How can I explain an insertion of 158 bp in intronic region suppress the gene expression??
I have one resistant and one susceptible line, I sequenced a gene in both and found 158bp insertion in intronic region in the susceptible line, where the gene expression is significantly lower compared to resistant line. How can I explain this?
For note: I have sequenced 1kb promoter region upstream of ATG but wouldn't see any sequence varaition
It's entirely possible to reduce/abrogate splicing or change the splice acceptor site (e.g., by altering the polypyrimidine tract or lariat branch site), which typically results in out-of-frame transcripts that are subject to nonsense-mediated decay (NMD).
Point of clarification: by CDS sequencing, do you mean genomic DNA or RNA-derived cDNA? The former cannot not detect splicing errors or NMD, and even RNA-Seq may not be sufficiently sensitive for aberrant splicing (and NMD manifests as reduced expression).
I guess it could be a couple things. Like the RBS has moved and the reading frame is destroyed. But that would lead to a total knock out of the protein. It could be causing a splicing error can be giving you a truncated or mutated protein that is still being made but less effective.

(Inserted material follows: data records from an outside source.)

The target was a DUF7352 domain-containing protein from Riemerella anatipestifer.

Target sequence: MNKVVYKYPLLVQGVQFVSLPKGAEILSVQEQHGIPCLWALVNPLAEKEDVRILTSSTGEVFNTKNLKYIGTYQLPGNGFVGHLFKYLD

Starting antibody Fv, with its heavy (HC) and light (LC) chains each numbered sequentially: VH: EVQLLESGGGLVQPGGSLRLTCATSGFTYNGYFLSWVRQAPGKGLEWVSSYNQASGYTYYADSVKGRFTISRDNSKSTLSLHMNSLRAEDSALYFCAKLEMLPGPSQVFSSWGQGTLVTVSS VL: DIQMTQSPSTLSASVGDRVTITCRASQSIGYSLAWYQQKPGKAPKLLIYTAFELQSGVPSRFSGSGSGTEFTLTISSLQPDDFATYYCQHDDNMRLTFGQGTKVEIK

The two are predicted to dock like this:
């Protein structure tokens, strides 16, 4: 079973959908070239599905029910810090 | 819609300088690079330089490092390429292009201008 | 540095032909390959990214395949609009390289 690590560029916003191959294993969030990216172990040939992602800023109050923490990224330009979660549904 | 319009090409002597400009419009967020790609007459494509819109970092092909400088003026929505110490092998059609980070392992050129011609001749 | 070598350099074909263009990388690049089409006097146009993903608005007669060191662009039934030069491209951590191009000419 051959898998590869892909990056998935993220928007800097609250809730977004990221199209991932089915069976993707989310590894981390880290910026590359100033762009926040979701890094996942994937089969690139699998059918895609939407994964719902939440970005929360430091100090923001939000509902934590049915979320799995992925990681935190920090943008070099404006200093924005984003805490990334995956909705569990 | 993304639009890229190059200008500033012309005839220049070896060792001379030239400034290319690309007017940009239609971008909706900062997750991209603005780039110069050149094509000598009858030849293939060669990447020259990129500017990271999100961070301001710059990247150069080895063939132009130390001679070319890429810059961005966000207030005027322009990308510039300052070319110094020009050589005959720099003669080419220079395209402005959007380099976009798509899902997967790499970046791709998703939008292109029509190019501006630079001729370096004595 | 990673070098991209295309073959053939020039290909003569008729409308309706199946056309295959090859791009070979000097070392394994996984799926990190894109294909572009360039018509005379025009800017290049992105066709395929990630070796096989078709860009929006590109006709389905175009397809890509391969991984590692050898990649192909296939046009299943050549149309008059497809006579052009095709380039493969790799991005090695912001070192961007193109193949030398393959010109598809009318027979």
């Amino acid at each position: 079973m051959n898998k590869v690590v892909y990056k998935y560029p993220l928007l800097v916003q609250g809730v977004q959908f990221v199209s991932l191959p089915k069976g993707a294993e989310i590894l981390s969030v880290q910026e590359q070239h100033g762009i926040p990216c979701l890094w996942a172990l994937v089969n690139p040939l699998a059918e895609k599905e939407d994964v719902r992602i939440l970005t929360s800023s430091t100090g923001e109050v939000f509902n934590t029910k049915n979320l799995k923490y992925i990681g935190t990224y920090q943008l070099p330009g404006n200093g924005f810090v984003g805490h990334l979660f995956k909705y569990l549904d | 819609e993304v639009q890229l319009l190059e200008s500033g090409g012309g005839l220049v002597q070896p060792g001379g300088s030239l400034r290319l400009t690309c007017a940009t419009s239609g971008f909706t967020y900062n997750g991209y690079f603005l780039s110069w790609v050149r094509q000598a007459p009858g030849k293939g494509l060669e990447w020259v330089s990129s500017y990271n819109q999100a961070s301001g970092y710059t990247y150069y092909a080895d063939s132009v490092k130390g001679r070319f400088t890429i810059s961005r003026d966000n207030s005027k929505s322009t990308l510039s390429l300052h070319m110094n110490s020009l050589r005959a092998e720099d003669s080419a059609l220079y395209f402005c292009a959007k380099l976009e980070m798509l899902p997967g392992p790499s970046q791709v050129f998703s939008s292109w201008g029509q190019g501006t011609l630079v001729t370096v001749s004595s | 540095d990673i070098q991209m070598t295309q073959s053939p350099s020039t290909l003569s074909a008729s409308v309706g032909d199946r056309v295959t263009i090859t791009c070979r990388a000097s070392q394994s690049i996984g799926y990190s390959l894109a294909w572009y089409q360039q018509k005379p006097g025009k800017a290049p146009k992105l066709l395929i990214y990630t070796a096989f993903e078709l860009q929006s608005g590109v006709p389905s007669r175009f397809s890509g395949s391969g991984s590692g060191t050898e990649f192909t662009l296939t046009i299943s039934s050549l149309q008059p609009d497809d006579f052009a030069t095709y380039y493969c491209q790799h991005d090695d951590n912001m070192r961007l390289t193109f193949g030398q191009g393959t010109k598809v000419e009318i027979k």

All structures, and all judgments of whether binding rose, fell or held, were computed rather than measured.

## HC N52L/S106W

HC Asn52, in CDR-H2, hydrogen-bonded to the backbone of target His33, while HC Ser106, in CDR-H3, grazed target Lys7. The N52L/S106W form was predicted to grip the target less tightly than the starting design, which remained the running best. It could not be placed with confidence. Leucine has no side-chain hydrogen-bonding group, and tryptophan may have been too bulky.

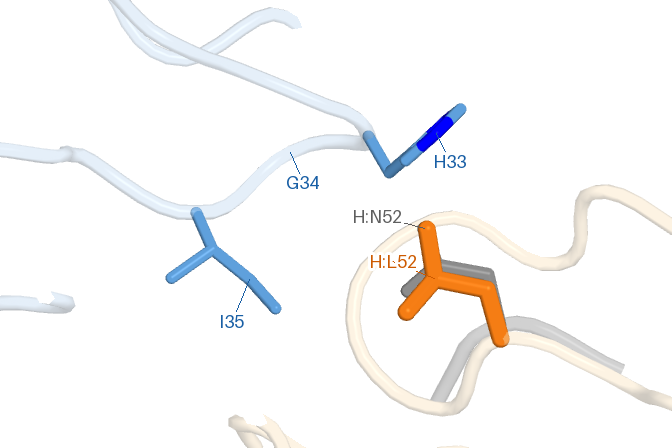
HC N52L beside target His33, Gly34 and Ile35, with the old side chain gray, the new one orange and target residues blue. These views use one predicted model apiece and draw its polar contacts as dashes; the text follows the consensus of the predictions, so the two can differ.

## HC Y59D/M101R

If you have any RNAseq data you could use that as well to find more evidence for this insert causing your mutation.
I agree with your assumptions, but I have sequenced the CDS and would not see any difference within the CDS in both the lines. Some other reason like downstream regulatory elements or sRNAs suppressing the gene expression? Your suggestions?

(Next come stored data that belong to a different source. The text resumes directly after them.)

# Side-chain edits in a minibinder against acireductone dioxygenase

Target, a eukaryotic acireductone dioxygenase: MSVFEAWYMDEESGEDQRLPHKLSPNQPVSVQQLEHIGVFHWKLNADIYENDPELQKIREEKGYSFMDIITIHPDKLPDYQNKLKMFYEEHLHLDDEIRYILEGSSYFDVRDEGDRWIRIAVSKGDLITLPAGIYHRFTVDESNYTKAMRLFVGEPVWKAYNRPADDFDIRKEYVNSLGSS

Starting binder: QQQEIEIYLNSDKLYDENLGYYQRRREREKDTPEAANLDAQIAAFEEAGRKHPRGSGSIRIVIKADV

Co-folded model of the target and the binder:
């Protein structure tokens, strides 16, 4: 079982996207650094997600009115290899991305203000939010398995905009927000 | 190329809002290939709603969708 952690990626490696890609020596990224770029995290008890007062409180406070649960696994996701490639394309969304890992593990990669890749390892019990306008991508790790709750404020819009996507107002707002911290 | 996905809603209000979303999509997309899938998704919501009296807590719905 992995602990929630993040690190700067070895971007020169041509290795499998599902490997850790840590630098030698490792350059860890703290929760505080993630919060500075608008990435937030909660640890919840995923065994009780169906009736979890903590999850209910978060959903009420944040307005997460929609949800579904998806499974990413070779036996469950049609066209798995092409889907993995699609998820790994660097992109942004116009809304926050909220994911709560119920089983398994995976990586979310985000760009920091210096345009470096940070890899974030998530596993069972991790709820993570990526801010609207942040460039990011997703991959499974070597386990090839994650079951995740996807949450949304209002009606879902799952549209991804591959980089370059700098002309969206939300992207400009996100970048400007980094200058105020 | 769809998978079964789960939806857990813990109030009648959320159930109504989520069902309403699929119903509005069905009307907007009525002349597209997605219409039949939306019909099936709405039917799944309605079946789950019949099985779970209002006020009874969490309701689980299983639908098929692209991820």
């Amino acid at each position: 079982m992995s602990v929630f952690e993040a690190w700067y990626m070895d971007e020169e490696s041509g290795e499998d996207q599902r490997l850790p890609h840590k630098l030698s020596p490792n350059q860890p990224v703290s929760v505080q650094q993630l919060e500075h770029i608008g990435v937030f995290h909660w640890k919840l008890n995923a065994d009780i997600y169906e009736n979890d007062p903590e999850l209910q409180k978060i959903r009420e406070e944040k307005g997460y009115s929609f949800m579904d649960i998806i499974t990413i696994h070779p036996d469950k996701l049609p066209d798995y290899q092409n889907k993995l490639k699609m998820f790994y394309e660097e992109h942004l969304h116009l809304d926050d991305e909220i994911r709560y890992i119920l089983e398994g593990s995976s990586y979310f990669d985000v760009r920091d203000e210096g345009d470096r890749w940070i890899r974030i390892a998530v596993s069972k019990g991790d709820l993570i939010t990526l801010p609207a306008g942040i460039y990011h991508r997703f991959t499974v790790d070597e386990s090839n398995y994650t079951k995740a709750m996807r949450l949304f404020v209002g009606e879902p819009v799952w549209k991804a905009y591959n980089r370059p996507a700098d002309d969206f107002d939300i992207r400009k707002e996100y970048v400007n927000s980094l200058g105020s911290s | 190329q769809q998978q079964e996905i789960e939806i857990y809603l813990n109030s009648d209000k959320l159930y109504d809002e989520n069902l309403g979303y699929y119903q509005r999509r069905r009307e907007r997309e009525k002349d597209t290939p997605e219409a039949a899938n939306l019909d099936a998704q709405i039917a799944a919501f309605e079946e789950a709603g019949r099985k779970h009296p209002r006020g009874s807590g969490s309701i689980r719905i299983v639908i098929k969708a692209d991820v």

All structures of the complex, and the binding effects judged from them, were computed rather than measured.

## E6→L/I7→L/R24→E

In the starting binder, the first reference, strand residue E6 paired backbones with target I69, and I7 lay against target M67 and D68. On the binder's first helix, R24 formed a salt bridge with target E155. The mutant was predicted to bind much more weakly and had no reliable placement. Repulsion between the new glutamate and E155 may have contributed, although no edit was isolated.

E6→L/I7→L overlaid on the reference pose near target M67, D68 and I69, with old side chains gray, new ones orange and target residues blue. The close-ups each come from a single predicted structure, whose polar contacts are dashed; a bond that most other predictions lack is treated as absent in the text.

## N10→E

I sequenced cDNA using Sanger sequencing
Since it's a heterozygous variant, could you see both alleles when sequencing the cDNA?
No but just I have one allele sequenced, I can see the difference on gel
???
I'm confused; are you saying that the cDNA is a different size by gel electrophoresis? Then how can the cDNA sequence be identical to the wild-type?
I agree it's not clear, likely a terminology problem, that's why I more explicitly reformatted my question.
So the allele carrying the insertion is not expressed?